Au sein de plusieurs lettres à destination de sa hiérarchie, il a fait des critiques virulentes à l’encontre de ses supérieurs hiérarchiques : « injonction hiérarchique bête et méchante » ; dénonciation d’un directeur qui ment « effrontément » et qui joue au « caporal », président dont la « bonne foi » est remise en question, lettre du président et du directeur qualifié de « torchon » ayant « suscité le dégoût chez la plupart de ses lecteurs ».
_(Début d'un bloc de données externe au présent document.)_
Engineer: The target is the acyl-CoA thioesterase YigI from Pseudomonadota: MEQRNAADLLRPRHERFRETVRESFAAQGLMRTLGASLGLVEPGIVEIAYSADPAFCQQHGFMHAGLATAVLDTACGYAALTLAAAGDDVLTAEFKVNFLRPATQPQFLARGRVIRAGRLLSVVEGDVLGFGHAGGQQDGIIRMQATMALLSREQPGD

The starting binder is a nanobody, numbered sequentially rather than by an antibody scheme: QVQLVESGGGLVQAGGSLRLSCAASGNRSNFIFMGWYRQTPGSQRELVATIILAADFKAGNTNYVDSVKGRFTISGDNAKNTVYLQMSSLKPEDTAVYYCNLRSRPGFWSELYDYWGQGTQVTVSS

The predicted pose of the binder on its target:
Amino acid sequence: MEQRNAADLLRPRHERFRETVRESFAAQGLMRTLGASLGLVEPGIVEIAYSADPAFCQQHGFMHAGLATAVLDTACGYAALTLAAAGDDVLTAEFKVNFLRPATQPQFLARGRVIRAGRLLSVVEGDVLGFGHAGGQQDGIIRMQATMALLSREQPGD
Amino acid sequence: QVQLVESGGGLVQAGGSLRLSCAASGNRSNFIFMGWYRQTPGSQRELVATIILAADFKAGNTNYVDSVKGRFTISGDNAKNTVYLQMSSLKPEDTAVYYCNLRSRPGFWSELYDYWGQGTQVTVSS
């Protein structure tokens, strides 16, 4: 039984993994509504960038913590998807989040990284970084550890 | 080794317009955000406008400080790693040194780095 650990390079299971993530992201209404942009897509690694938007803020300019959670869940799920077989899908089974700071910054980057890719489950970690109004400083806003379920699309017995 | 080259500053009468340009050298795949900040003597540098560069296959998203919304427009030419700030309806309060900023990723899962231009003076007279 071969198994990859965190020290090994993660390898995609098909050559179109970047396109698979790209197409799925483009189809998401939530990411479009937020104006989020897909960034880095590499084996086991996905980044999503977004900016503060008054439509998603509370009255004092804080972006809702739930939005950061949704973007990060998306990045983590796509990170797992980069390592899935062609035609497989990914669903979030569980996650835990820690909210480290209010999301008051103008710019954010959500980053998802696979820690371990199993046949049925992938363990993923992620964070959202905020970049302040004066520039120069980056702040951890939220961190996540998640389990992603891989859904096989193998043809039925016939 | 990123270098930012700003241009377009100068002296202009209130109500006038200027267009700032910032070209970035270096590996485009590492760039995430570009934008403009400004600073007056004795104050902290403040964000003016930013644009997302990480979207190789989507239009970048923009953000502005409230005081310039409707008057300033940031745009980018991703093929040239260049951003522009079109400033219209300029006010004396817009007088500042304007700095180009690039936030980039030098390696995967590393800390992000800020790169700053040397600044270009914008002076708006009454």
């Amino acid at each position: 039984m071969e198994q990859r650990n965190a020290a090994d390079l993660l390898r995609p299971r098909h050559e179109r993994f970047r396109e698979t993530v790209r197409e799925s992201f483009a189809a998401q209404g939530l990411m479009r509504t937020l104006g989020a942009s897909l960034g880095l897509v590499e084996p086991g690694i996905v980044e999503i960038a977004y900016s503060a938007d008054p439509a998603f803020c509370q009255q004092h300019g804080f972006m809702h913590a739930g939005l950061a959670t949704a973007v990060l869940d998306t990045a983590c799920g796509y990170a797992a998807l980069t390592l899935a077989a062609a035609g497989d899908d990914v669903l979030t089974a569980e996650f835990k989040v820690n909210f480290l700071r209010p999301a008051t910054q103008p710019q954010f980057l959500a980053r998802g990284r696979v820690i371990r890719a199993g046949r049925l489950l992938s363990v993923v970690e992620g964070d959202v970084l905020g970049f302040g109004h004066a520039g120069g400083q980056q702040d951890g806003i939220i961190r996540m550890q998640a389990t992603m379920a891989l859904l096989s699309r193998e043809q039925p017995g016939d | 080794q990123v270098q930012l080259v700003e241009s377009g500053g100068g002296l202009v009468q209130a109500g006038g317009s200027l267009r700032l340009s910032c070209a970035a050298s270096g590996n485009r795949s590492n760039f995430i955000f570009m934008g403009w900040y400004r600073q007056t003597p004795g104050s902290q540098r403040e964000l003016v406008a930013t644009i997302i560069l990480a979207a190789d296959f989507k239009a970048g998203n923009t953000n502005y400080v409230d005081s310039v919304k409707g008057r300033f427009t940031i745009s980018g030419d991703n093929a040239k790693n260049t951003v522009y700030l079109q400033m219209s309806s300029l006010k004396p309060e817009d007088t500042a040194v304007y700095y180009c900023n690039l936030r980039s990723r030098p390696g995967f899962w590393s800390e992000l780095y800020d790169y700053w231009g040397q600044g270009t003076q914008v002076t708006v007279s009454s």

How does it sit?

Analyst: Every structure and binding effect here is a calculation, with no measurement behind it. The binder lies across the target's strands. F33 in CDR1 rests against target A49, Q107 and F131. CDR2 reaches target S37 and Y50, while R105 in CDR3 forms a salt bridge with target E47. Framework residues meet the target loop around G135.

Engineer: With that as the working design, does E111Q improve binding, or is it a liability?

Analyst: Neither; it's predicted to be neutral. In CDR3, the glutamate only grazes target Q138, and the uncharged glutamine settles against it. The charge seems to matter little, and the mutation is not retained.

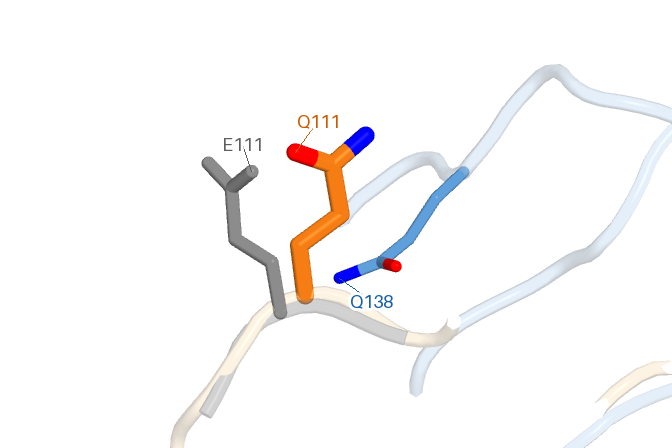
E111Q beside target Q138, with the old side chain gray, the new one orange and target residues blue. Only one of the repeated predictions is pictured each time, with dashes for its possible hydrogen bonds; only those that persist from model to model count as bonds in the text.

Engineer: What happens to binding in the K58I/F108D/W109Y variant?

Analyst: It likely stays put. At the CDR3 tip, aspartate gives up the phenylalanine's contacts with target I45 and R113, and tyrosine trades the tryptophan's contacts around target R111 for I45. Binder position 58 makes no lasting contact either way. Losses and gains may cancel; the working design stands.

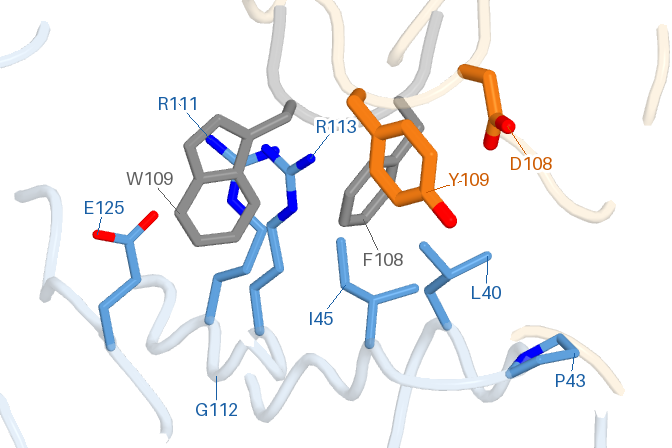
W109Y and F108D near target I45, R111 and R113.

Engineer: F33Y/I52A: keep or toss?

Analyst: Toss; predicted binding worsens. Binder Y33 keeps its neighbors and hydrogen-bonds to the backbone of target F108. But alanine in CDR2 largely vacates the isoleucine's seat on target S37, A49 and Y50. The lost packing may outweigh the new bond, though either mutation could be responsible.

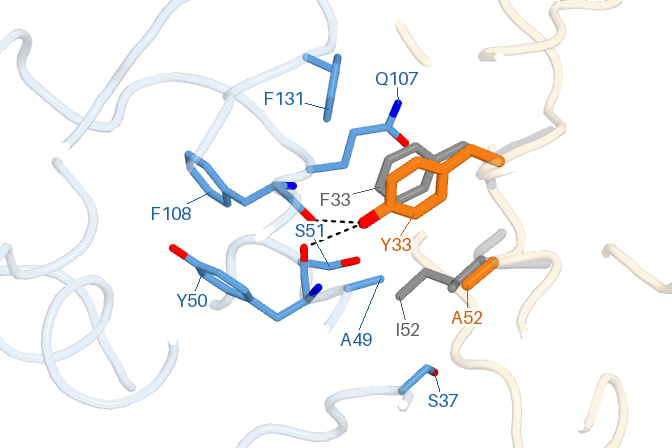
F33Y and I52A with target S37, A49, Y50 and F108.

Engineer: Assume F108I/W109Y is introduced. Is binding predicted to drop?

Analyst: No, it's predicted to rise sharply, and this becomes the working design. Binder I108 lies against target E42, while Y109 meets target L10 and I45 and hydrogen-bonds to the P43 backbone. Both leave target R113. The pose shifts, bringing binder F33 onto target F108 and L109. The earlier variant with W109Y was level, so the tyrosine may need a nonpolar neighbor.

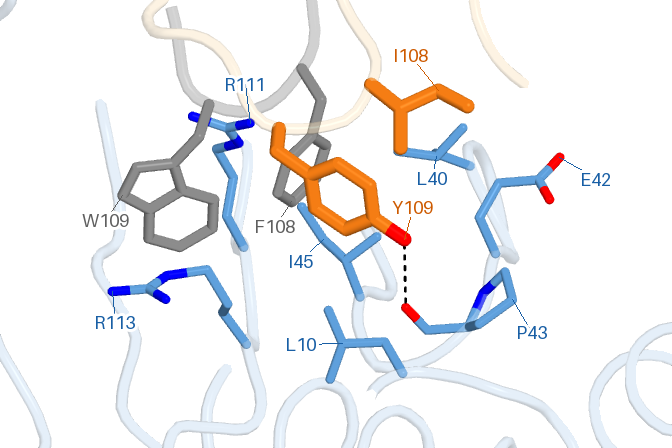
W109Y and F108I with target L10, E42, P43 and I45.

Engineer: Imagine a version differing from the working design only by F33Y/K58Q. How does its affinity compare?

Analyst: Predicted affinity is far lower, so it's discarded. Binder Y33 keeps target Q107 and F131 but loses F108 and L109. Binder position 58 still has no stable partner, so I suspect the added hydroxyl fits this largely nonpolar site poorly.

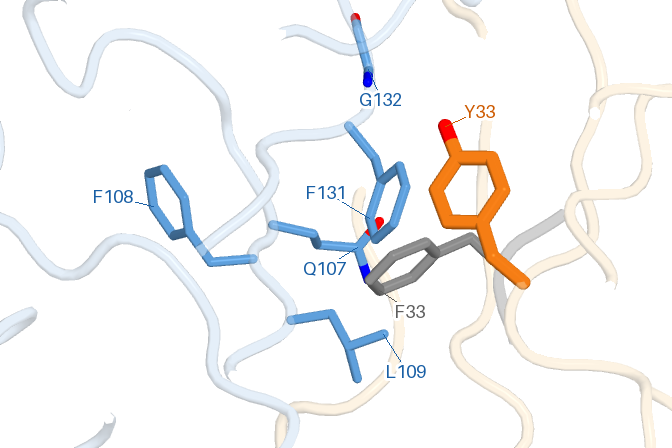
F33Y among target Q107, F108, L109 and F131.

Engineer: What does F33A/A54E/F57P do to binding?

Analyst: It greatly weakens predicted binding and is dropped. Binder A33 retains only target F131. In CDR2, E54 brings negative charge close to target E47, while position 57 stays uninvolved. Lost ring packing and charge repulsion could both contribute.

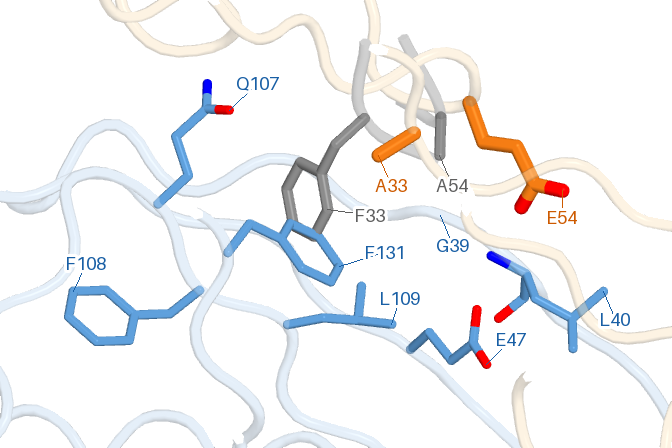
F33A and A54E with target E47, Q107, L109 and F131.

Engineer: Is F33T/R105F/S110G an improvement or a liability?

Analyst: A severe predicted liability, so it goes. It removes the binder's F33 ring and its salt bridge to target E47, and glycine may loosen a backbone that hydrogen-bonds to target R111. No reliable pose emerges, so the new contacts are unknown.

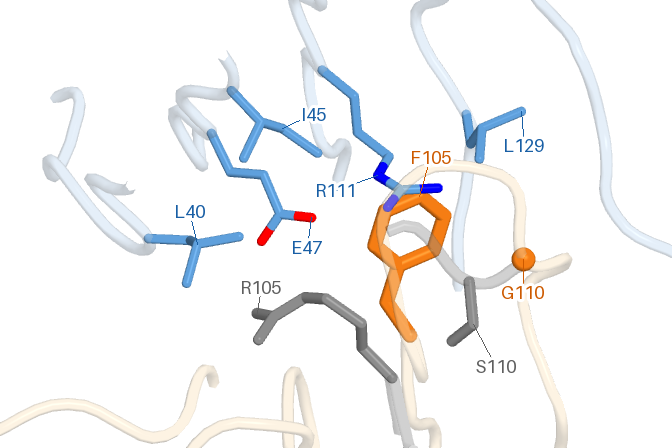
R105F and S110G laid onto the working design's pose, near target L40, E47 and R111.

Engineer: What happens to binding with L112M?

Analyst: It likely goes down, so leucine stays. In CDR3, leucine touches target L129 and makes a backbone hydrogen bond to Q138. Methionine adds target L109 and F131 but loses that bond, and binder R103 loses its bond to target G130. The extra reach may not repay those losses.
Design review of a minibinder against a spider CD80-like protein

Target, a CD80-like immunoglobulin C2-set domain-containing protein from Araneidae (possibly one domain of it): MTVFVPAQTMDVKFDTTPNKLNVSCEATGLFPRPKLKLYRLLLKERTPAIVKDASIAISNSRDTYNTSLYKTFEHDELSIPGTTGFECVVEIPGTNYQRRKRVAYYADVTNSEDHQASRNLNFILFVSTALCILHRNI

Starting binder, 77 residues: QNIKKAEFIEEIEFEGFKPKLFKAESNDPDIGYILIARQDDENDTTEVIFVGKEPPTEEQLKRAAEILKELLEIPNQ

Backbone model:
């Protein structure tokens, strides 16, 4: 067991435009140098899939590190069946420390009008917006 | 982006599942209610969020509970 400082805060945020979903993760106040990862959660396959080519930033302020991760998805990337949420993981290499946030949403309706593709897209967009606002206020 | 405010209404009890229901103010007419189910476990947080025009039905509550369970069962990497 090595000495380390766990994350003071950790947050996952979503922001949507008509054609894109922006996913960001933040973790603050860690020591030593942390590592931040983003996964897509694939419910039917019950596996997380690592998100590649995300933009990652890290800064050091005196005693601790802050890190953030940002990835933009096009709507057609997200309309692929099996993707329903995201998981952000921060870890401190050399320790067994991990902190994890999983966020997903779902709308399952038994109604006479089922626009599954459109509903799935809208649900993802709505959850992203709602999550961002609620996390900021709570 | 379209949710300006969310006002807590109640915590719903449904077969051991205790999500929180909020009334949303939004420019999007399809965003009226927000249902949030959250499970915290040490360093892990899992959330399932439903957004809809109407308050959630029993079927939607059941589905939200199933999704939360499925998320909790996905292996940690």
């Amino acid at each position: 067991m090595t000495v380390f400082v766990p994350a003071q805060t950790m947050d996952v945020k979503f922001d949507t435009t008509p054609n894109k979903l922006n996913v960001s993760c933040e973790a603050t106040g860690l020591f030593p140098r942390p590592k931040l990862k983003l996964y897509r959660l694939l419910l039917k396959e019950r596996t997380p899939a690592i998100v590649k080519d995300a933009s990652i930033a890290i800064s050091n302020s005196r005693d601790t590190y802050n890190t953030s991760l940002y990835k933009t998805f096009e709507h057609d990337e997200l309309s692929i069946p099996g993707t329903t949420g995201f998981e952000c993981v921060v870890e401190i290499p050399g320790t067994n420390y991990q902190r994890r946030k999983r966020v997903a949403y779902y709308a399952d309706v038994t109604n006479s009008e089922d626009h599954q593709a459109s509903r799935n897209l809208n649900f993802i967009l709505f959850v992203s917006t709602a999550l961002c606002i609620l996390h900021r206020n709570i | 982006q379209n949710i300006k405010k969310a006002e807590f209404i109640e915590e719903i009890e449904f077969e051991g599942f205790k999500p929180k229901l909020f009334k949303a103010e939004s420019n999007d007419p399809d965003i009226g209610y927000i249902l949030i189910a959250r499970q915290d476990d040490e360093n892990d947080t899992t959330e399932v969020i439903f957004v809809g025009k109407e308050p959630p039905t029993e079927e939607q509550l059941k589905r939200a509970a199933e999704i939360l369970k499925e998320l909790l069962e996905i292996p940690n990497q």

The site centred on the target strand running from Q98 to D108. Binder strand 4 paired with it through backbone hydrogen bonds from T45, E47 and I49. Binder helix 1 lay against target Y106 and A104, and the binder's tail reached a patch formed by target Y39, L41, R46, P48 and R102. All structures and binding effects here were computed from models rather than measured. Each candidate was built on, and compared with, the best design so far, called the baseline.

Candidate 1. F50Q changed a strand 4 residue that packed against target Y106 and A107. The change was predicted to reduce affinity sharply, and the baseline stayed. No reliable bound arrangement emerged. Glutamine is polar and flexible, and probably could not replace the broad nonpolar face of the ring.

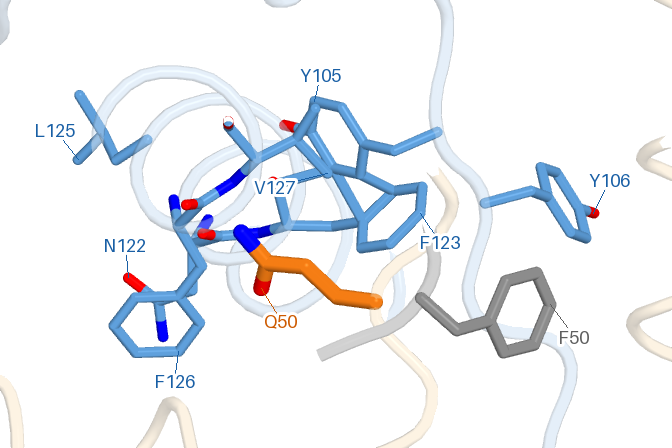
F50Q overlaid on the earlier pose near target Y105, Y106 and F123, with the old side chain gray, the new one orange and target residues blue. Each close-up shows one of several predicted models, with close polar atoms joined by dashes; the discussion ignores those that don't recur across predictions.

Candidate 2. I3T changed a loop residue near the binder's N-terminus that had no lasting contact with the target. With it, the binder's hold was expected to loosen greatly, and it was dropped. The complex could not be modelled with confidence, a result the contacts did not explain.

Le salarié a saisi le conseil de prud’homme pour que son licenciement soit reconnu sans cause réelle et sérieuse en ce qu’il n’avait fait qu’user de sa liberté d’expression au sein de l’entreprise.
La Cour d‘appel de Paris l’a débouté de sa demande. Il a formé un pourvoi contre cette décision.
Abus de la liberté d’expression ?
La liberté d’expression est reconnue au salarié au sein et en dehors de l’entreprise dans la limite d’un abus de sa part.
Le salarié licencié arguait le fait qu’il était en droit de critiquer ses supérieurs ainsi que le fonctionnement de l’institution.
La Cour de cassation, qui a pris la peine d’énoncer les termes susvisés prononcés par lui a reconnu que les propos du salarié « constituaient un abus de la liberté d’expression ». Elle précise, en outre, que l'abus de la liberté d'expression doit s'apprécier "in concreto" et qu'il appartient aux juges du fond d'en justifier, néanmoins, elle rejette le pourvoi.
Apport
Le salarié dispose de sa liberté d’expression, y compris en entreprise, mais elle n’est assurément pas totale.
Ainsi, le fait de critiquer ouvertement ses supérieurs ou son entreprise de manière virulente et répétée, peut justifier un licenciement.
Pour baser la décision, il convient d'analyser les responsabilités qui lui sont confiées, le contexte des propos incriminés, la tolérance dont il a jusqu’alors pu être fait preuve, ou du franc-parler en usage dans l’entreprise.